Execution Lifecycles
How your script physically runs on the server depends entirely on your account tier. We employ two distinct operational lifecycles.
Free Tier: The Ephemeral Lifecycle
For Guest and Free users, execution follows a stateless "Batch Process" philosophy.
- The Spawning: Every time you hit Run, the backend creates a brand new, isolated Linux container specifically for that execution.
- The Clean Slate: Because the container is new, it has fresh RAM. Variables or memory state from a previous run cannot leak into the current run.
- The 60-Second Wall: To prevent infinite loops from hoarding server resources indefinitely, the Free tier imposes a hard 60-second timeout. If your script exceeds this limit, the backend issues a
SIGKILLsignal, forcibly terminating the container.
Pro Tier: The Fire-and-Forget Daemons
For Pro users, execution takes place inside your permanent, 24/7 Cloud Workstation using a Detached I/O Bridge.
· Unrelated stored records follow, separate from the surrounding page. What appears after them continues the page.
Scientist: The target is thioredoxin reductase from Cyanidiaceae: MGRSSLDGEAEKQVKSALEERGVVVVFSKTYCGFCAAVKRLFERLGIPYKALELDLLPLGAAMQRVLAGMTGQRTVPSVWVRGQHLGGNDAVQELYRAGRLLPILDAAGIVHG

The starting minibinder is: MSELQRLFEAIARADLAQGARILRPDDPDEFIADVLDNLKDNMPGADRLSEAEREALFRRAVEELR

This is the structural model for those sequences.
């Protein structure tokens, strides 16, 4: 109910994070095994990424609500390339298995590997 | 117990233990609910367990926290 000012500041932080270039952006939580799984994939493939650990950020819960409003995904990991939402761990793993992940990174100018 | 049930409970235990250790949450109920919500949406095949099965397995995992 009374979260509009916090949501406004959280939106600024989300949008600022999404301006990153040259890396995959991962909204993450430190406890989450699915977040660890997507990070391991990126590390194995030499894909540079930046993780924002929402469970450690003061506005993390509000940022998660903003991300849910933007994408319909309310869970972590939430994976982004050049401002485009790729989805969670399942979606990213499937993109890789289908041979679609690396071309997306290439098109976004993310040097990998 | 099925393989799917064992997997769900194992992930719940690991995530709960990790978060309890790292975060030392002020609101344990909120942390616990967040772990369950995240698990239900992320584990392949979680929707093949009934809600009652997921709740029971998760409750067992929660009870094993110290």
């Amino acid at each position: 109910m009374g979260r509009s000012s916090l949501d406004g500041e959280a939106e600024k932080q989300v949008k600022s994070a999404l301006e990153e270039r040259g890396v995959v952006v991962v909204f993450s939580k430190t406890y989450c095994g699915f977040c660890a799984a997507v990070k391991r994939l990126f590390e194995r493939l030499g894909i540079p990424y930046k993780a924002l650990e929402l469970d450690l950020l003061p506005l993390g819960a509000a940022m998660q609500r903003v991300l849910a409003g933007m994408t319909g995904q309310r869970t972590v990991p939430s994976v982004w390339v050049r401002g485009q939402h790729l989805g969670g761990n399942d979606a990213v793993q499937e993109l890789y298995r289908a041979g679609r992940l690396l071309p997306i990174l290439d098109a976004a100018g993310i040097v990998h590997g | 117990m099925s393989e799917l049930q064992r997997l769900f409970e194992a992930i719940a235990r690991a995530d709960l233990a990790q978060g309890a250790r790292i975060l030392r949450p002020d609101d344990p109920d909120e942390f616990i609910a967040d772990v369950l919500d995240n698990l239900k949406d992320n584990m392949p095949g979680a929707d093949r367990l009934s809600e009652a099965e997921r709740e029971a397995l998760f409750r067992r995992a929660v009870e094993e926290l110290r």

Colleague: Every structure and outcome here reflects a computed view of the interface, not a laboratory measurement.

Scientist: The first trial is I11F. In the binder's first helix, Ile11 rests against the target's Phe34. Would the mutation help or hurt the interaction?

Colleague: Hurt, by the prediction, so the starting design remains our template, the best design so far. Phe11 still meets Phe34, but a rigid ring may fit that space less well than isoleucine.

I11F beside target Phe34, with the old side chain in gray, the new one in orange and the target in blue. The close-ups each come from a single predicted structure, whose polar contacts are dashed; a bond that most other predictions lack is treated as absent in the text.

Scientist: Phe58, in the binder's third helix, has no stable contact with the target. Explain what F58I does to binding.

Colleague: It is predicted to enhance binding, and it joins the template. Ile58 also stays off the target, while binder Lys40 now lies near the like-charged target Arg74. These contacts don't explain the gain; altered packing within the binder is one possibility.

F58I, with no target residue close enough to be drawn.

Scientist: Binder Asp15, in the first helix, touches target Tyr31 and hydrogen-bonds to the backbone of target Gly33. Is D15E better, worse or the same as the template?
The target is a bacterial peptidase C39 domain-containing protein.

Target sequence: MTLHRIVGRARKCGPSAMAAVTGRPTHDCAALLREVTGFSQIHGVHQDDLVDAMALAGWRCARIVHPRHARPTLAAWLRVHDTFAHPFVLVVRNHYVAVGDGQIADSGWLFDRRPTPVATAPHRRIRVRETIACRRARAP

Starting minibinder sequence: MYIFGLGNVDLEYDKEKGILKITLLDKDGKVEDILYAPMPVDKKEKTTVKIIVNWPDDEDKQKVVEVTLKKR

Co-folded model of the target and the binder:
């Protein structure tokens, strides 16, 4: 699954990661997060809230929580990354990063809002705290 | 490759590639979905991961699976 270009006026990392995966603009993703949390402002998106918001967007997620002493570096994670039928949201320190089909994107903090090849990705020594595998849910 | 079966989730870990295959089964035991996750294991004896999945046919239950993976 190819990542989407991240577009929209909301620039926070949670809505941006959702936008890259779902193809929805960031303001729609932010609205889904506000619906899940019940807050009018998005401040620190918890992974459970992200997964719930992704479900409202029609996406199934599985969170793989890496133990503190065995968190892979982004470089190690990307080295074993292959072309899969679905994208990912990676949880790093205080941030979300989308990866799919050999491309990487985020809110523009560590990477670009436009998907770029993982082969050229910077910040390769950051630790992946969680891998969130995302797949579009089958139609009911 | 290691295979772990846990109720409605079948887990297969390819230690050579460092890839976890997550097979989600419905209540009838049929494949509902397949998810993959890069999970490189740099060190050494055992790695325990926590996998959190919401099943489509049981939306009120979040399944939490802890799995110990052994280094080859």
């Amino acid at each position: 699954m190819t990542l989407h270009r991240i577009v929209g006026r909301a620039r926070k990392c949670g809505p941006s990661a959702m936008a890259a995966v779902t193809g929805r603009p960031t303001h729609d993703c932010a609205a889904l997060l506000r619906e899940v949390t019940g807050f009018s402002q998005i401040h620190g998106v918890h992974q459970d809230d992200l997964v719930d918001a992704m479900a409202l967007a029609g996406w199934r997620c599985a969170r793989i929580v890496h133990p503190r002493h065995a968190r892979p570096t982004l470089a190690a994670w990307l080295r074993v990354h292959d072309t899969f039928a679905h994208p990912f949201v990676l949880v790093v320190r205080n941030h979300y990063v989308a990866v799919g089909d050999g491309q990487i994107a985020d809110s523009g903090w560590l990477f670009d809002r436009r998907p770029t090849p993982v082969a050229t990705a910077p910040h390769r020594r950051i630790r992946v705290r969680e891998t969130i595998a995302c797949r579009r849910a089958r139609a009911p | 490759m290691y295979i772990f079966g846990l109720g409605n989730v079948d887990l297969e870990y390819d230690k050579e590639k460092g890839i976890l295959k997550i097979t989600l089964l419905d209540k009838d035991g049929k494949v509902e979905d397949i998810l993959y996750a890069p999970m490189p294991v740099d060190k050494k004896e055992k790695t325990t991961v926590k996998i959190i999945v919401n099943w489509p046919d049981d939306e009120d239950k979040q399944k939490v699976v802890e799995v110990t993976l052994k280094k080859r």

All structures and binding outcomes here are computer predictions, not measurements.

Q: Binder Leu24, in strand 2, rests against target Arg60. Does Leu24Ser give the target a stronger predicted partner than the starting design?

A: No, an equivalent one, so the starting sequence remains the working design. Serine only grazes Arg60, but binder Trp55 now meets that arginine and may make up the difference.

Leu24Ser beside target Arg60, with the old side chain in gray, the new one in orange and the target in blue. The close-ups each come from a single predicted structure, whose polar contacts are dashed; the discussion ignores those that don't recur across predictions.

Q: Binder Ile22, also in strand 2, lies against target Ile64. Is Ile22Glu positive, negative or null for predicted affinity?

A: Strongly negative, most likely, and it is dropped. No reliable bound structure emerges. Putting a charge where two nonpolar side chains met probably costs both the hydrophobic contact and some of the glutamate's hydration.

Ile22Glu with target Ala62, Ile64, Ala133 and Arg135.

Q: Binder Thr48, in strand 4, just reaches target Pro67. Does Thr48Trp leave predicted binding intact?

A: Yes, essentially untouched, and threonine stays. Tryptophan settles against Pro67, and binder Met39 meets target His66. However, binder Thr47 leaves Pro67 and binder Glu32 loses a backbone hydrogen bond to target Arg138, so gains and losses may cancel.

- The Injection: When you hit Run, the system does not spawn a new container. Instead, it uses a
docker execcommand to inject the Python process directly into your already-running 24/7 Workstation. - No Timeouts: Because the workstation belongs entirely to you, there are no execution timers. If your script takes 6 hours to process a massive dataset, it will run for 6 hours uninterrupted.
- Shared Environment: Your script has access to any environment variables or background services you may have started in the Pro Terminal.
Handling Input()
Python's built-in input() function asks the user for text. Because Pro scripts run completely detached from the browser in the background, they cannot use a standard terminal interface.
Instead, the platform uses a File Queue. When your script asks for input, the UI generates a text box. When you type your answer and hit Enter, your running script reads your answer, and continues execution seamlessly.
Stopping Execution
Once a script is running, the Run button turns into a red Stop button.
- Free Tier: Clicking Stop instantly destroys the ephemeral container, halting the process immediately.
- Pro Tier: Clicking Stop sends a termination signal to the specific Python process running inside your workstation, killing the script while leaving the underlying workstation perfectly intact.